# Generalized Kramers-Kronig Receiver for Coherent THz Communications

**Authors:** Tobias Harter, Christoph F\"ullner, Juned N. Kemal, Sandeep Ummethala,, Johannes L. Steinmann, Miriam Brosi, Jeffrey L. Hesler, Erik Br\"undermann,, Anke-Susanne M\"uller, Wolfgang Freude, Sebastian Randel, Christian Koos

arXiv: 1907.03630 · 2020-10-28

## TL;DR

This paper extends the Kramers-Kronig receiver concept to high-speed THz wireless communications, simplifying receiver hardware and achieving 115 Gbit/s data rate over 110 meters using 16QAM modulation.

## Contribution

It introduces a generalized KK processing method for THz signals using Schottky diodes, enabling high-speed data transmission with simplified receiver architecture.

## Key findings

- Achieved 115 Gbit/s data rate with 16QAM at 0.3 THz
- Successfully transmitted over 110 meters
- Generalized KK theory for nonlinear THz devices

## Abstract

High-speed communication systems rely on spectrally efficient modulation formats that encode information both on the amplitude and on the phase of an electromagnetic carrier. Coherent detection of such signals typically uses rather complex receiver schemes, requiring a continuous-wave (c.w.) local oscillator (LO) as a phase reference and a mixer circuit for spectral down-conversion. In optical communications, the so-called Kramers-Kronig (KK) scheme has been demonstrated to greatly simplify the receiver, reducing the hardware to a single photodiode. In this approach, an LO tone is transmitted along with the signal, and the amplitude and phase of the complex signal envelope are reconstructed from the photocurrent by digital signal processing. This reconstruction exploits the fact that the real and the imaginary part, or, equivalently, the amplitude and the phase of an analytic signal are connected by a KK-type relation.
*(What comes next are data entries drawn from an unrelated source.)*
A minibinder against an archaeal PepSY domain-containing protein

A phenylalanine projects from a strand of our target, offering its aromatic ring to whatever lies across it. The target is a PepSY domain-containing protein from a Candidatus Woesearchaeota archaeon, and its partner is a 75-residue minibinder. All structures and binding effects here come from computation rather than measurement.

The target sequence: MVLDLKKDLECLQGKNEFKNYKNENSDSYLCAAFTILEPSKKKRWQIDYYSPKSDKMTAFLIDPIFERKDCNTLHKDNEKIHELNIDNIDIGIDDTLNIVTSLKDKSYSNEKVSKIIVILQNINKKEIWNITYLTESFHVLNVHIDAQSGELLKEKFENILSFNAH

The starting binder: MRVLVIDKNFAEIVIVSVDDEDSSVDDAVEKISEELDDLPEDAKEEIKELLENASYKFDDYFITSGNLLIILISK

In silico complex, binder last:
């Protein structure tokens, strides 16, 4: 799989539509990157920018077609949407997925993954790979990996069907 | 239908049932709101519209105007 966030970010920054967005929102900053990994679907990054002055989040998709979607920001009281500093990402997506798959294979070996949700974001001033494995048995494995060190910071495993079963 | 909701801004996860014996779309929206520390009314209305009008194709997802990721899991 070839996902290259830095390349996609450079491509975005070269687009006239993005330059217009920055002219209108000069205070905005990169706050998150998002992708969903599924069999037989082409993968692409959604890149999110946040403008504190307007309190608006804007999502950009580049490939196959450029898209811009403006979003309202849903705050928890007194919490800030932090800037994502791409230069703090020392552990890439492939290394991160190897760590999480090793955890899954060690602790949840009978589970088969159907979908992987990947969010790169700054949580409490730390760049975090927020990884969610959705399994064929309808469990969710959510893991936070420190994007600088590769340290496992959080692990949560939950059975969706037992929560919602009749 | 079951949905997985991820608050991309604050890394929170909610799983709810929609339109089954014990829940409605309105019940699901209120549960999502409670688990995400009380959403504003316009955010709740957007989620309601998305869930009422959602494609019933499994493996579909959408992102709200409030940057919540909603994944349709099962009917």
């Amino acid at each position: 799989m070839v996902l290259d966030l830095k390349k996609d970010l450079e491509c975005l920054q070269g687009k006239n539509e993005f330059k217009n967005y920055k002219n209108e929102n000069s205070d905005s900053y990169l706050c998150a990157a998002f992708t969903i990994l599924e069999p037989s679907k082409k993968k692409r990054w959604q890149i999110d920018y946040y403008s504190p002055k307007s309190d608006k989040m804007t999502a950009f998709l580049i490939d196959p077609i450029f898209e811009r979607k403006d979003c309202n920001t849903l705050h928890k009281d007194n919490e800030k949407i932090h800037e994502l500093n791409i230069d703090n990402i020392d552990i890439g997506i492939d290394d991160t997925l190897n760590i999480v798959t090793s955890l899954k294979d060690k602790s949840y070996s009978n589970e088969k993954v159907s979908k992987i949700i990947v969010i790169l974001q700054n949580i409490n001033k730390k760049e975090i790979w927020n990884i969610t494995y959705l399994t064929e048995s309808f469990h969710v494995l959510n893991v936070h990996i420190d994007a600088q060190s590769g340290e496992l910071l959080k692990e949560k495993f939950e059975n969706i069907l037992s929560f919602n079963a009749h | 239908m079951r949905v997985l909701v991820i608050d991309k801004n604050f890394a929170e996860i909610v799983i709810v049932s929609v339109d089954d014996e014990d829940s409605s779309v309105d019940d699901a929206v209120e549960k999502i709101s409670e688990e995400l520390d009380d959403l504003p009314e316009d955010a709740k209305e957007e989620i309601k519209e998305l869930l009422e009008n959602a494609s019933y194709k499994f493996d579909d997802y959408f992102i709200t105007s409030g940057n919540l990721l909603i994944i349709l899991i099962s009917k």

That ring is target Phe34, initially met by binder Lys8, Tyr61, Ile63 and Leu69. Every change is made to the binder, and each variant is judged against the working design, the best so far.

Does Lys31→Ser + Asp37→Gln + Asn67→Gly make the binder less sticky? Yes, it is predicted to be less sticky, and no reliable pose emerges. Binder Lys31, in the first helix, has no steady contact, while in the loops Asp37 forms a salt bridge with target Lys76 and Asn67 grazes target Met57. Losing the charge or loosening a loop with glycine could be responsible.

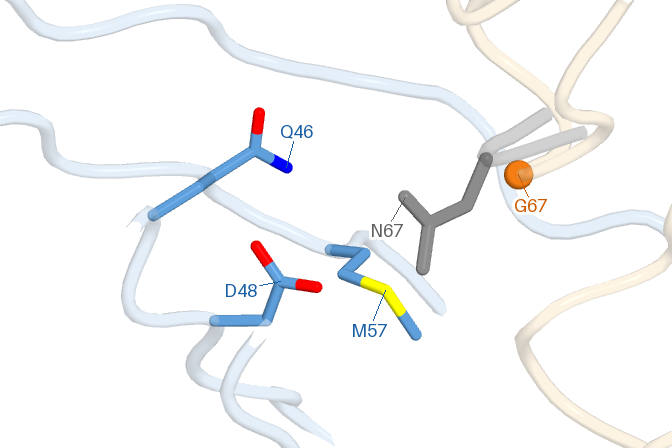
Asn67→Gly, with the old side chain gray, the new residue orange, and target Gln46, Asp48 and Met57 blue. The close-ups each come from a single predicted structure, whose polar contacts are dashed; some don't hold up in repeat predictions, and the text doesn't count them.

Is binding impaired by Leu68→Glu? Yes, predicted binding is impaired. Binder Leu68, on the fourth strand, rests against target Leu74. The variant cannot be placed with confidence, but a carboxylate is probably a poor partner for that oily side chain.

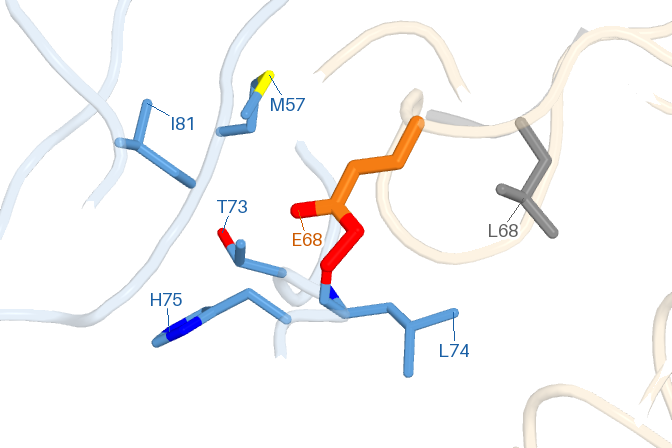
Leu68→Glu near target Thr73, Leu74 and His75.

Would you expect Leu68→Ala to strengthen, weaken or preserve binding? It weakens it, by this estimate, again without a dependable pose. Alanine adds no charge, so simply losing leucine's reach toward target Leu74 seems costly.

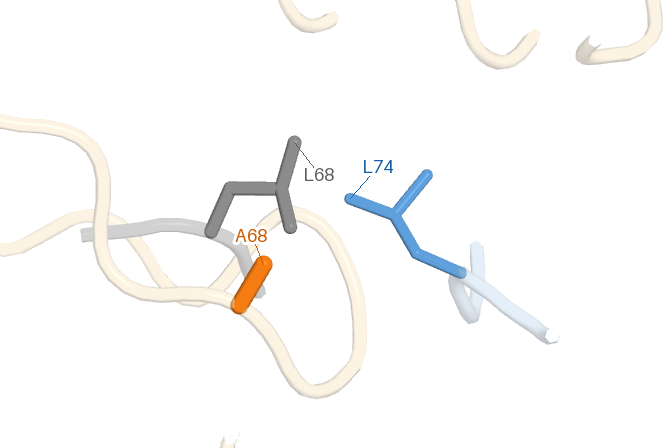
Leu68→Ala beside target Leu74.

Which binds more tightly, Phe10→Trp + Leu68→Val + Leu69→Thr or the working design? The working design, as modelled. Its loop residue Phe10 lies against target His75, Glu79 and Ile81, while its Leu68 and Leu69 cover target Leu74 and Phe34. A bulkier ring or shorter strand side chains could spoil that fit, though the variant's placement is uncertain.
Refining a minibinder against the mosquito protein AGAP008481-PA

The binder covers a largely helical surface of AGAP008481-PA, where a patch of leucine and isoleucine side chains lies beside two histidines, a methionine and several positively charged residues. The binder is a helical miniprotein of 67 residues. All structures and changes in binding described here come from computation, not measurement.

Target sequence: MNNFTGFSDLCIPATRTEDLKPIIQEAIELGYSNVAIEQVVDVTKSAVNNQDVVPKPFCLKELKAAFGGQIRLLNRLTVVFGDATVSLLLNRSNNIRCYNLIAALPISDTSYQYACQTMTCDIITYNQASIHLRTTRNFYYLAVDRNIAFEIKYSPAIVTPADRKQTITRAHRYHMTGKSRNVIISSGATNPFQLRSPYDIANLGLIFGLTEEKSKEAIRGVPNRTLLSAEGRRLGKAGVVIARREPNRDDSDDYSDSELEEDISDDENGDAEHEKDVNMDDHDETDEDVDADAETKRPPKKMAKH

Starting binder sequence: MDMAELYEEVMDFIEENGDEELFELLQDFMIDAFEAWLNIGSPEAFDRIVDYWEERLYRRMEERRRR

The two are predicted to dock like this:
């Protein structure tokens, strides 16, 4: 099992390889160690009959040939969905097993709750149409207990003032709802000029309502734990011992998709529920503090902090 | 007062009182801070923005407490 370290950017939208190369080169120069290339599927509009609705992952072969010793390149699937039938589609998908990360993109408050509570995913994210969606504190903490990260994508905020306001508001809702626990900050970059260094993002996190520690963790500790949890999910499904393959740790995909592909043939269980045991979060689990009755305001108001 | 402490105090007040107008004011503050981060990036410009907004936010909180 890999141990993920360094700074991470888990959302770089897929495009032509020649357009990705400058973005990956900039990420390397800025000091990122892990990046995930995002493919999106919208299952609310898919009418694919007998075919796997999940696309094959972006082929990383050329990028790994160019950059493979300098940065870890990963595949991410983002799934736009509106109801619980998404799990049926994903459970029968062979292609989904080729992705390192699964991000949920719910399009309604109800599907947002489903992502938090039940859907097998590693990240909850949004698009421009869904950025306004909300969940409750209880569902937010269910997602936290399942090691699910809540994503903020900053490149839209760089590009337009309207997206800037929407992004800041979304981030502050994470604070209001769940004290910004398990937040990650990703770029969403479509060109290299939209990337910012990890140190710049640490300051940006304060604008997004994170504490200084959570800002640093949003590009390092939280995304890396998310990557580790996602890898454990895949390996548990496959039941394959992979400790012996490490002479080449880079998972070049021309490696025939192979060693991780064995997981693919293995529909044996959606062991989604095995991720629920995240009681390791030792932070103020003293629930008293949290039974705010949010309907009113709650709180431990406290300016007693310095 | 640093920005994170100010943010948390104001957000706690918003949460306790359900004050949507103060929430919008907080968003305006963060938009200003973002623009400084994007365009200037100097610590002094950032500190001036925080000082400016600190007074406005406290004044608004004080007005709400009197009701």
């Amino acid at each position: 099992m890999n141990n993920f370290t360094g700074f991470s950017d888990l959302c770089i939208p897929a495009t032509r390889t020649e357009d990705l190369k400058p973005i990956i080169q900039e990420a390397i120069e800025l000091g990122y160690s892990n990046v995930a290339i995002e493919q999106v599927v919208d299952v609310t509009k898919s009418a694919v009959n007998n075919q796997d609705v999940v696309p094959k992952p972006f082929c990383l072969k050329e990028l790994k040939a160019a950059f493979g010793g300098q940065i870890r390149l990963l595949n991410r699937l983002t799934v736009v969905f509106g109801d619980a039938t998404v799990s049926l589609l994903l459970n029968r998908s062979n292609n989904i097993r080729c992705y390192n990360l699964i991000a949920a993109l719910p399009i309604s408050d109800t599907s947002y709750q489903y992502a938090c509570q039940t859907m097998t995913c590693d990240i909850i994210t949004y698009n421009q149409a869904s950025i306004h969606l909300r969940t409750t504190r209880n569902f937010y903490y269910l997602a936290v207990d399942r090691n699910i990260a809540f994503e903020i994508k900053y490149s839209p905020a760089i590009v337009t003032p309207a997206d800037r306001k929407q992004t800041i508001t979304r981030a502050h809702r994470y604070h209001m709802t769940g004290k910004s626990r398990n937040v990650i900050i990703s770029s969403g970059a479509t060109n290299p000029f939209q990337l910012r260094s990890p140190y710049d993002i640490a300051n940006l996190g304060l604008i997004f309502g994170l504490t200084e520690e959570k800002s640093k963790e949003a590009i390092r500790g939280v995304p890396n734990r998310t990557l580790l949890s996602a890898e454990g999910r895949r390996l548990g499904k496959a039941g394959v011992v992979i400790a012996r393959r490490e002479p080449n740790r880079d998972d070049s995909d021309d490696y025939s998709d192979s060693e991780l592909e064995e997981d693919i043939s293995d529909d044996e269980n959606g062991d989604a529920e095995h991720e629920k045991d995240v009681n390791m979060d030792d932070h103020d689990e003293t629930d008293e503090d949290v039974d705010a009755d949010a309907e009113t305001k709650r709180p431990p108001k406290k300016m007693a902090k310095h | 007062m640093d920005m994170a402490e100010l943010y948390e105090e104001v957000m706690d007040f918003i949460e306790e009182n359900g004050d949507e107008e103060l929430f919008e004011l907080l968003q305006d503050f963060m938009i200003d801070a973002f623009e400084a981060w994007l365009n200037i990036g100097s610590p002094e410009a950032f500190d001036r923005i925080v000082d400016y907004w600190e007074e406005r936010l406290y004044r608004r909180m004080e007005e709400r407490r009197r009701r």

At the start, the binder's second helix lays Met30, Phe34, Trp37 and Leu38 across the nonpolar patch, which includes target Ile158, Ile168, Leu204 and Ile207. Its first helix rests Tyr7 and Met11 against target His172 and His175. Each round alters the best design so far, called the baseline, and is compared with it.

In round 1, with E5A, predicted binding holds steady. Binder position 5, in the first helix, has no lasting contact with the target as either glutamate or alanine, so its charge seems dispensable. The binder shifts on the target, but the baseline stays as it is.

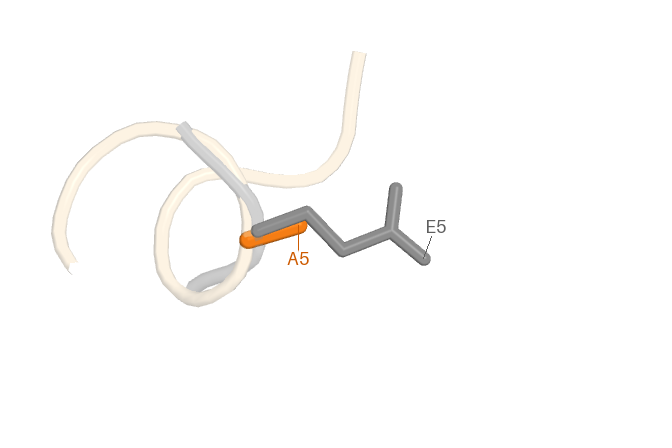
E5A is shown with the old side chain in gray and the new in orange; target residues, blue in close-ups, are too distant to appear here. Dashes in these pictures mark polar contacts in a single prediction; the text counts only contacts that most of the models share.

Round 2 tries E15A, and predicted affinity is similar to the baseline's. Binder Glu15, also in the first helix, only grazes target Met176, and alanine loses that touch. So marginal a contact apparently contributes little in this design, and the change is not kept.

Here, we transfer the KK scheme to high-speed wireless communications at THz carrier frequencies. We use a Schottky-barrier diode (SBD) as a nonlinear element and generalize the theory of KK processing to account for the non-quadratic characteristics of this device. Using 16-state quadrature amplitude modulation (16QAM), we transmit a net data rate of 115 Gbit/s at a carrier frequency of 0.3 THz over a distance of 110 m.